In summary, the results provide a current Thomson Reuters’ WoS database view of the publication activity in Buddhism and Buddhist studies but, when taken together, the findings also suggest that both multi- and interdisciplinary approaches are needed to study the overall behavior of this complex of social and cultural systems including the information flow through the non-English Asian channels of scholarly knowledge. From this perspective, the novelty of this pilot informational study is that it produces a multi-faceted view of the complexity in different branches of sciences, disciplines, and culture such as religious studies, science of religions, and knowledge-related informational analysis.

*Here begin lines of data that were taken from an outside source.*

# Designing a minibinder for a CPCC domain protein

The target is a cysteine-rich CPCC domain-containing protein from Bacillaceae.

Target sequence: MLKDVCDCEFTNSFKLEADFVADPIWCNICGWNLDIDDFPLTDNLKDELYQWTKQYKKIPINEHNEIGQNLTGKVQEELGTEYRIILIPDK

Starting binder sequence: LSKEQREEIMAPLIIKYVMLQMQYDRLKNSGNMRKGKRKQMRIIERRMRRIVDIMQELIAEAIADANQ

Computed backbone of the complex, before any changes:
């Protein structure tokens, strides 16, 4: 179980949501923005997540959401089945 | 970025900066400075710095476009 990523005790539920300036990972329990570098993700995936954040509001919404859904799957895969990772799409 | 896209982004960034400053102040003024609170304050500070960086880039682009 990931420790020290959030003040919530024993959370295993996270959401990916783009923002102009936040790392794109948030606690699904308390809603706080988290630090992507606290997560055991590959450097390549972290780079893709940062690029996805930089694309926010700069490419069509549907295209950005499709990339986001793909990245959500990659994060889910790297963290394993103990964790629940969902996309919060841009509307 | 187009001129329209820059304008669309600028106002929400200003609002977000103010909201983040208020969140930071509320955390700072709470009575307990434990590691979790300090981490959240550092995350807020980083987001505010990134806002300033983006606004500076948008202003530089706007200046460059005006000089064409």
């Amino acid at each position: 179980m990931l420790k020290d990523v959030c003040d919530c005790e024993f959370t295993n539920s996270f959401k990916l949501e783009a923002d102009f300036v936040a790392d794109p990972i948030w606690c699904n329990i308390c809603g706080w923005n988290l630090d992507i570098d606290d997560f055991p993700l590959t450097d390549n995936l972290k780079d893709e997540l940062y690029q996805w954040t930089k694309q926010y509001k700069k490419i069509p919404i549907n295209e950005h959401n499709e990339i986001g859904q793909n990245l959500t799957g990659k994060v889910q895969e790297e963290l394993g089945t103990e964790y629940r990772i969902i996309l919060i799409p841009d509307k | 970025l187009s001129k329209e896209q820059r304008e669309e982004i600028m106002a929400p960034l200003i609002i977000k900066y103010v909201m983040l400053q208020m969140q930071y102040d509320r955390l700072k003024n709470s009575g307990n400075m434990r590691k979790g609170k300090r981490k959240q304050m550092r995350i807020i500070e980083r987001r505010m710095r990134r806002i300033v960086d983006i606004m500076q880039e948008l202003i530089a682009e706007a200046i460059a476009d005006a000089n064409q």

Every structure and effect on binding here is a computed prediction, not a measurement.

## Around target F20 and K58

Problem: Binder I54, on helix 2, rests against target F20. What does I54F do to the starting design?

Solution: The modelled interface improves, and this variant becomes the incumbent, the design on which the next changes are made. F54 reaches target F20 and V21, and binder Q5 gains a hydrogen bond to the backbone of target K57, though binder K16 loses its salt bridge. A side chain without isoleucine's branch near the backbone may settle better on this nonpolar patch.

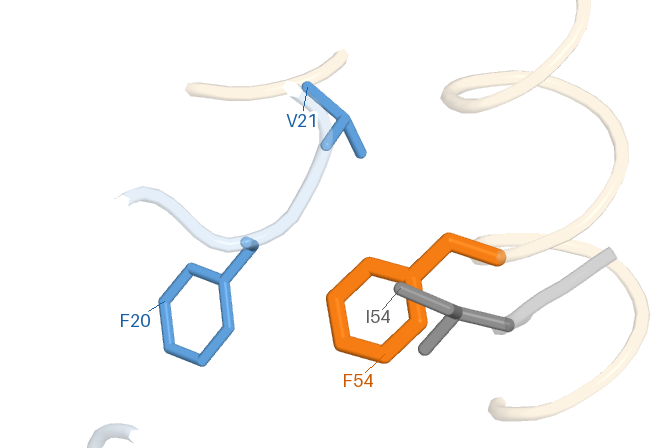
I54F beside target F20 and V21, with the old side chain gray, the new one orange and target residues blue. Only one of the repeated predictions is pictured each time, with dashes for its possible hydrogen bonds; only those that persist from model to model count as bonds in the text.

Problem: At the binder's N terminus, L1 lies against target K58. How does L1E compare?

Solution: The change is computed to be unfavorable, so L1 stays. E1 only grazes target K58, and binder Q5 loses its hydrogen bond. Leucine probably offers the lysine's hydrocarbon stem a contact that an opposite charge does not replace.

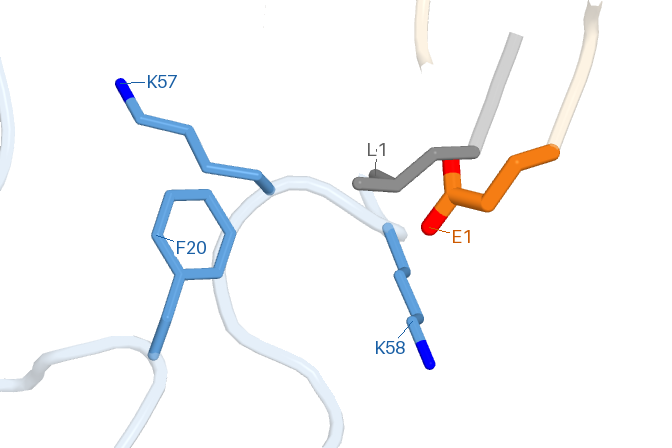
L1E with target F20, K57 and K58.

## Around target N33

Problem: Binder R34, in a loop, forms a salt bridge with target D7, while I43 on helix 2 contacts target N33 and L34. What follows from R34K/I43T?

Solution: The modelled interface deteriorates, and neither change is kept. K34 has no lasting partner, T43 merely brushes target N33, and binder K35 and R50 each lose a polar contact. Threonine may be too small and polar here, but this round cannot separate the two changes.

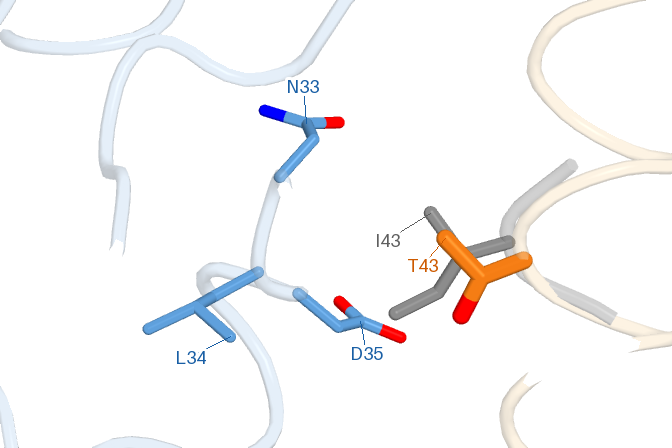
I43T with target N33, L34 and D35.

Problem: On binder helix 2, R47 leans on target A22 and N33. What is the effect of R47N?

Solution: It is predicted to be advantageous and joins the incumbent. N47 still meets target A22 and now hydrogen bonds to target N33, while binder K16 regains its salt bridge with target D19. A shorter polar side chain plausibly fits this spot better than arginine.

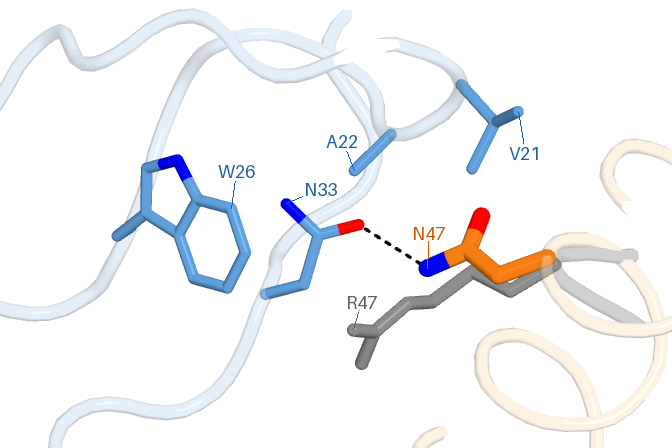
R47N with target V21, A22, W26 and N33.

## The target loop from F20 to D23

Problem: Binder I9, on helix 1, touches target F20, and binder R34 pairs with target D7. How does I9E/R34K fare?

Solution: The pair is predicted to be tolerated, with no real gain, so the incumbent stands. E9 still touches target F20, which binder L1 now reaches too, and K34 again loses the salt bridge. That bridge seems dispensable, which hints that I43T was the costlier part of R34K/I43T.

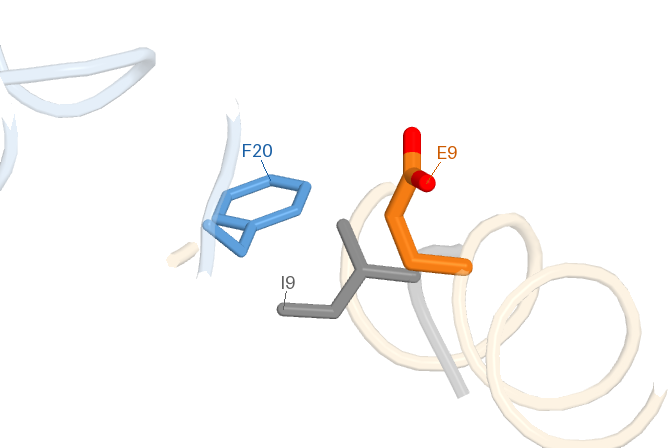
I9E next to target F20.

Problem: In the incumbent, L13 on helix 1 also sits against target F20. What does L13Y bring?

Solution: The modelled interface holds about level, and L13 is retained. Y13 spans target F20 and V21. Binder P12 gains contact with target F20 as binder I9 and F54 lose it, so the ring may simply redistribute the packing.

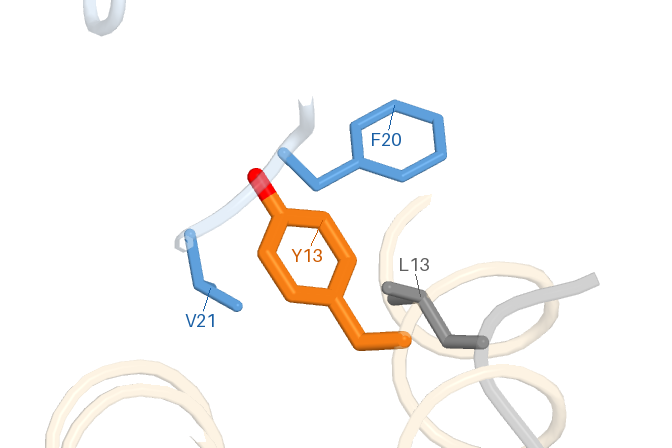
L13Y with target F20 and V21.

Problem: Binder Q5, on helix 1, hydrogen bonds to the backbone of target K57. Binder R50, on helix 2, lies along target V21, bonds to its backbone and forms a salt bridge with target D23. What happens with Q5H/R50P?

In the end, it is pertinent to point out that the scope of this analysis of scholarly communication activities in Buddhism and Buddhist studies is not conclusive or complete; on the contrary, it forms a preliminary basis for further quantitative and qualitative studies and is left open to other contributions on this extremely complex topic. One interesting point for future work would be to study the exchange of academic information on the religious contexts for non-English-speaking databases such as, for example, Indian and Buddhist Studies Treatise Data­base (INBUDS in http://www.inbuds.net/eng/index.html), Indogaku Bukkyōgaku Kenkyū (JIBS in http://www.jaibs.jp/en/article), Wiener Zeitschrift für die Kunde Südasiens (WZKS in http://hw.oeaw.ac.at/0084-0084), and so on.

Conflicts of Interest

The authors declare no conflict of interest. The opinions expressed in this research are those of the author and do not necessarily reflect the opinions or views of Dongguk University or of any other individual employee.